Download or read book Conditionals written by Frank Jackson and published by Oxford University Press, USA. This book was released on 1991 with total page 256 pages. Available in PDF, EPUB and Kindle. Book excerpt: This collection of readings introduces the reader to the most interesting current work on conditionals. Particular attention is paid to possible worlds semantics for conditionals; the role of conditional probability in helping us to understand conditionals; implicature and the materialconditional; and subjective versus indicative conditionals. The volume brings together important papers by Frank Jackson, V. H. Dudman, Dorothy Edgington, Nelson Goodman, H. P. Grice, David Lewis, and Robert Stalnaker. Oxford Readings in Philosophy is a series designed to bring together important recent writings in major areas of philosophical inquiry, selected from a variety of sources, mostly periodicals, which may not be conveniently available to the university student or the general reader. The editor ofeach volume contributes an introductory essay on the items chosen and on the questions with which they deal. A selective bibliography is appended as a guide to further reading.
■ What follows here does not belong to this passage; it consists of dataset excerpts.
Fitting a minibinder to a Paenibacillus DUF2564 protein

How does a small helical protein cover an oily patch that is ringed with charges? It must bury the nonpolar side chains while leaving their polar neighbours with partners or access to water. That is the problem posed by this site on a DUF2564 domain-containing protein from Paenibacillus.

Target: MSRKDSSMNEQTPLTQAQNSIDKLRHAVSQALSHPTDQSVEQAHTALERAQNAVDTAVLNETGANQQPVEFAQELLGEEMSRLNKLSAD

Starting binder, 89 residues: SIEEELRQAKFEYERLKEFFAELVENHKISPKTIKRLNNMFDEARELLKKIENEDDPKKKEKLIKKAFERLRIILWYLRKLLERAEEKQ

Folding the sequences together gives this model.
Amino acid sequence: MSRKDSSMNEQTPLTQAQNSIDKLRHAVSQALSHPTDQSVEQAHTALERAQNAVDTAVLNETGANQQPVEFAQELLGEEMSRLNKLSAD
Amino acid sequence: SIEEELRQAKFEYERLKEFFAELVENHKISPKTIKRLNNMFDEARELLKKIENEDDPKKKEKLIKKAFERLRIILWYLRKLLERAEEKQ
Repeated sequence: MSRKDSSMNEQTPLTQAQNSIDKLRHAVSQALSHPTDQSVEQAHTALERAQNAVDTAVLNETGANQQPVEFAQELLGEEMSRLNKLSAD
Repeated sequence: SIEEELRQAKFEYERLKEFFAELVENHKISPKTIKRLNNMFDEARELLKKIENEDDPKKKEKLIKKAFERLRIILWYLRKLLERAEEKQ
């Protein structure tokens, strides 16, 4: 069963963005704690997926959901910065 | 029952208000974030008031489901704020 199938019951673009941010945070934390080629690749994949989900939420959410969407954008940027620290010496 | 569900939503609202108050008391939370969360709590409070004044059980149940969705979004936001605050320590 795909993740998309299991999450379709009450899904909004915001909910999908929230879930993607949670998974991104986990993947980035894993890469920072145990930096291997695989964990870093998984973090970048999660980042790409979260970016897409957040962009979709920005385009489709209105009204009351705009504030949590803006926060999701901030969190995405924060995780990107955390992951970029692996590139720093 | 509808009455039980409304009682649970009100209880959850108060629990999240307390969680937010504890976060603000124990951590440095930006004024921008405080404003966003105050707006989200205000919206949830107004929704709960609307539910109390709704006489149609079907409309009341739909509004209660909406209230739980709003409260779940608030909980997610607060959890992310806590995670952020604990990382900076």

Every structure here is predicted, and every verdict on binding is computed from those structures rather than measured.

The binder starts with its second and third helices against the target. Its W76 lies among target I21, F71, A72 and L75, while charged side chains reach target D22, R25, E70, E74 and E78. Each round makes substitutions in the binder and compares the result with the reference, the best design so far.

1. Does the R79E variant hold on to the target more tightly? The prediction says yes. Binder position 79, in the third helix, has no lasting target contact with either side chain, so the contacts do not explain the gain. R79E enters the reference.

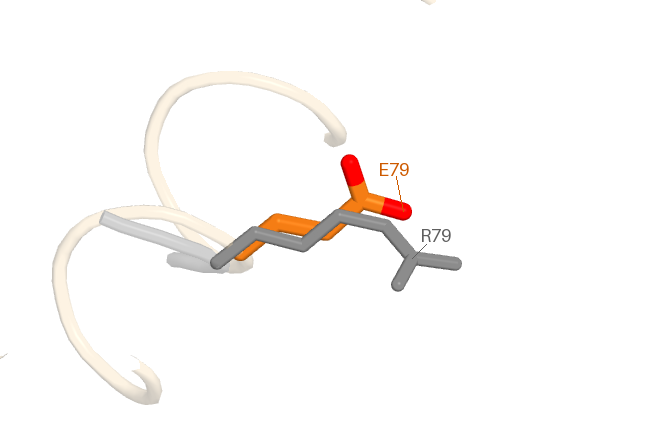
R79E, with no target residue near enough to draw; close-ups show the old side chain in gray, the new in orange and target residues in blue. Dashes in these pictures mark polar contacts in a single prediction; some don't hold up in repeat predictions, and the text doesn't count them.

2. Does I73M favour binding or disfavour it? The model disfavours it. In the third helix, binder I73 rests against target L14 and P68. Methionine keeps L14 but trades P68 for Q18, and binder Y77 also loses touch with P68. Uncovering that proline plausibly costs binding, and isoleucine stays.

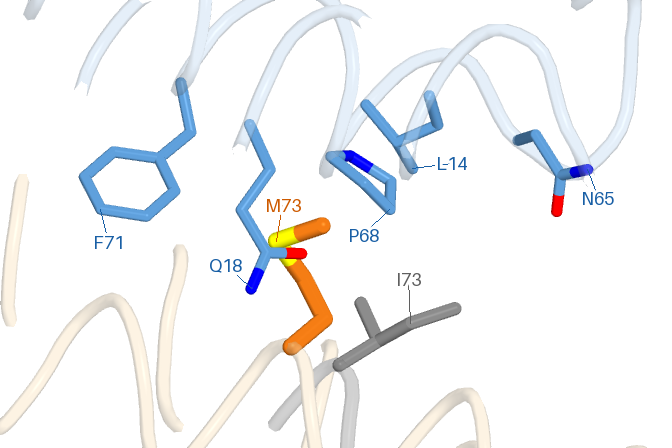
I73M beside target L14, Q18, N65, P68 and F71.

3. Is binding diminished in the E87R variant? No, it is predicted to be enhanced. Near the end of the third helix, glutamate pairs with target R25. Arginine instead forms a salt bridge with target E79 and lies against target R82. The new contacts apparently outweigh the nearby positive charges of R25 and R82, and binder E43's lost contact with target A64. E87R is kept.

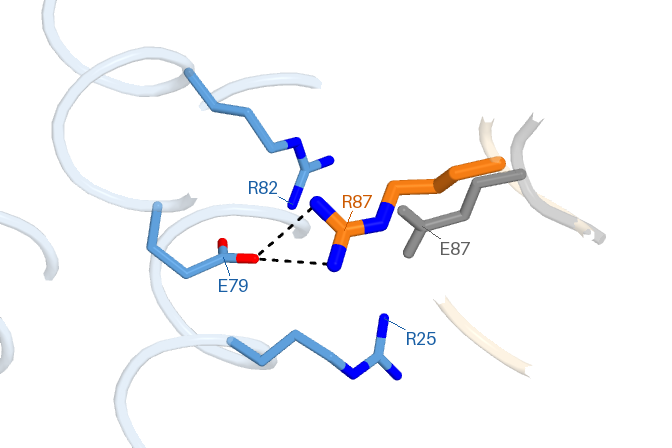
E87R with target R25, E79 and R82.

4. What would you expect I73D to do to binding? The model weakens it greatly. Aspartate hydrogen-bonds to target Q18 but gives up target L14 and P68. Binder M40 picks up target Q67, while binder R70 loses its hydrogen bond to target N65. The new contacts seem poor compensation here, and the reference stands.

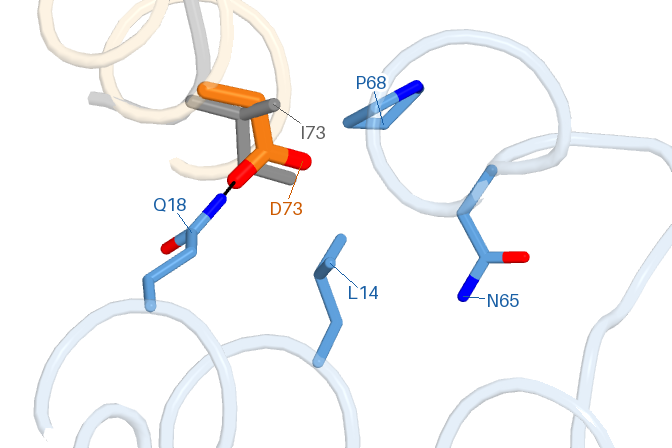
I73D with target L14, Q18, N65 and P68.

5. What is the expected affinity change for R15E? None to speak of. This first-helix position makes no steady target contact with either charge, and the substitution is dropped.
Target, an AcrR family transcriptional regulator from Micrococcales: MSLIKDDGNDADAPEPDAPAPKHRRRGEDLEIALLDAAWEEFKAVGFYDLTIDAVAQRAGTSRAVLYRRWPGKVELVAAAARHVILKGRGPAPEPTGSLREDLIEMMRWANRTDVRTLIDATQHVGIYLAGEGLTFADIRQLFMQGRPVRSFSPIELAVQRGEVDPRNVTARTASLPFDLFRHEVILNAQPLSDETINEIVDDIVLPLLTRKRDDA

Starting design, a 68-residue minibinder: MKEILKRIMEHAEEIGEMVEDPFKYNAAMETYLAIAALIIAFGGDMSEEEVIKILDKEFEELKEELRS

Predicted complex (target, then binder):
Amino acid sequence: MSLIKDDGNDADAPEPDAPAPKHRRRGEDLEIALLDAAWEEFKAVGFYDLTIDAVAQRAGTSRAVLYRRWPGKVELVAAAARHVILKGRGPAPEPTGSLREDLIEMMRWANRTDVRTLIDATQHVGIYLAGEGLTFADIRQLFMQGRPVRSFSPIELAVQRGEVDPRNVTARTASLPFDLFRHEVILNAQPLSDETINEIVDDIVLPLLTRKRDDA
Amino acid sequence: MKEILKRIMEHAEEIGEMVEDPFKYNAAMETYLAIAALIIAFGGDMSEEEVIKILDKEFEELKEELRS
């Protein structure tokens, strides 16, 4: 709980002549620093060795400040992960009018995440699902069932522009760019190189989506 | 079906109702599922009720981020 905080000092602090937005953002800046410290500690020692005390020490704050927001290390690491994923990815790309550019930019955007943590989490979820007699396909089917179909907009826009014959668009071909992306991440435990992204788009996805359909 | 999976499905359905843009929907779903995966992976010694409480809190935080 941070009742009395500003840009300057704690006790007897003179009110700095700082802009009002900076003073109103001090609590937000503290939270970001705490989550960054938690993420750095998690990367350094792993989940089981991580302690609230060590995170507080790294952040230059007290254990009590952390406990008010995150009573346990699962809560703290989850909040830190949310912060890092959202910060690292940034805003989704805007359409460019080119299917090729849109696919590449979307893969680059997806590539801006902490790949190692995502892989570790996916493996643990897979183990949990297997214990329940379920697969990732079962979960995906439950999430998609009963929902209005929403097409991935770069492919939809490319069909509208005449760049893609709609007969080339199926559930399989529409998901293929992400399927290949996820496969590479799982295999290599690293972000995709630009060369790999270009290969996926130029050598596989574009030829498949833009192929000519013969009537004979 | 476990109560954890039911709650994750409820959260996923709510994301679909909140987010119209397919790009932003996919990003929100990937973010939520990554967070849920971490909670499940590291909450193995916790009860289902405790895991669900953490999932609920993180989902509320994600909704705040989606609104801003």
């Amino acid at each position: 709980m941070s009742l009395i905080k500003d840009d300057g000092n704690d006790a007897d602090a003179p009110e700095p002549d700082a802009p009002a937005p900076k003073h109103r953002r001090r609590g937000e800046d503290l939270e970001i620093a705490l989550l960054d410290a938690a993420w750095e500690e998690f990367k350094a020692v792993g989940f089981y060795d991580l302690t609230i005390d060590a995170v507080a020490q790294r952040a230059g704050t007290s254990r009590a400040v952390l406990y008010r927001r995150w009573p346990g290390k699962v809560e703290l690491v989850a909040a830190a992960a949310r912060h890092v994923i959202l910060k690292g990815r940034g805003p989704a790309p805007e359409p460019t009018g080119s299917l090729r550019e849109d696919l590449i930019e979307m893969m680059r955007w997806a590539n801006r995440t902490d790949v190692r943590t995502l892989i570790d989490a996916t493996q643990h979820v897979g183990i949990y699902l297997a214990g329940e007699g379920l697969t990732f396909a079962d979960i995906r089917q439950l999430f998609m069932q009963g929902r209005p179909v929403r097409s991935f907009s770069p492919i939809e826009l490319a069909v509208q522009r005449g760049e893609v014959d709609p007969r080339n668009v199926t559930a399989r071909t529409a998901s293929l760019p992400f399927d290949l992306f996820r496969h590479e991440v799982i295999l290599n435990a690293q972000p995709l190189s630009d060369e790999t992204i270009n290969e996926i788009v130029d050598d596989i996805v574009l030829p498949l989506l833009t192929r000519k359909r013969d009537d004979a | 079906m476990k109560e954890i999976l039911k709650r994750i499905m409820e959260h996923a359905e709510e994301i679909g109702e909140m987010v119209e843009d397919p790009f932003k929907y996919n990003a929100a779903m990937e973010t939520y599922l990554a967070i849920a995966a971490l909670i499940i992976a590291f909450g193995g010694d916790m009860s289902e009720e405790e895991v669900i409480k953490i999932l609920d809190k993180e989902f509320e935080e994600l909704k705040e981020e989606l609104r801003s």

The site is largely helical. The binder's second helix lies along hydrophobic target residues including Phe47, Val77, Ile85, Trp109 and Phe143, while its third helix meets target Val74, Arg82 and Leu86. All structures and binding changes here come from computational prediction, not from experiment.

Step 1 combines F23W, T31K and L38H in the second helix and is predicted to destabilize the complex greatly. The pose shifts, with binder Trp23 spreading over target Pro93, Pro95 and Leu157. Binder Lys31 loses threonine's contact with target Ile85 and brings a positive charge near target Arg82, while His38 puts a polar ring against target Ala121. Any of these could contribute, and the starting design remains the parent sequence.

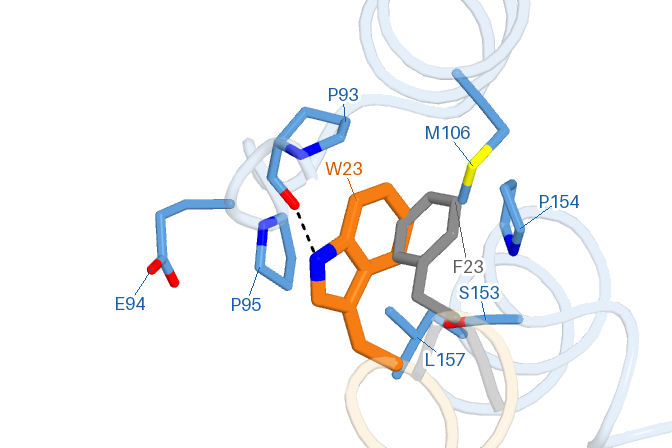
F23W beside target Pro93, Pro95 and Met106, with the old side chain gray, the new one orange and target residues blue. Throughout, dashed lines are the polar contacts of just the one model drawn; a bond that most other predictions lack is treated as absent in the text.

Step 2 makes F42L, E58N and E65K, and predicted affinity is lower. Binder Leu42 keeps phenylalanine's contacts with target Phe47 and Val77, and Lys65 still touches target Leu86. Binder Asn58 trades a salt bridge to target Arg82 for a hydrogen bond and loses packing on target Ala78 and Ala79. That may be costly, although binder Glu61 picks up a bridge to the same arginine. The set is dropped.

Download or read book Conditionals written by Michael Woods and published by Clarendon Press. This book was released on 1997-05-22 with total page 166 pages. Available in PDF, EPUB and Kindle. Book excerpt: Conditionals has at its centre an extended essay on this problematic and much-debated subject in the philosophy of language and logic, which the widely respected Oxford philosopher Michael Woods had been preparing for publication at the time of his death in 1993. Woods discusses the distinction between different kinds of conditionals, and then goes on to cover a range of topics, including assertibility, conditional probability, possible-worlds theories, and conditional commands and questions. He ends up sketching a new theory of counterfactual conditionals. This essay is edited for publication by Wood's friend and colleague David Wiggins, and accompanied by a commentary specially written by a leading expert on the topic, Dorothy Edgington. The masterful and original treatment of conditionals presented in this book will demand the attention of all philosophers working in this area.
Download or read book Probability and Conditionals written by Ellery Eells and published by Cambridge University Press. This book was released on 1994-11-25 with total page 224 pages. Available in PDF, EPUB and Kindle. Book excerpt: Essays on the state of research investigating the relationship between conditionals and conditional probabilities.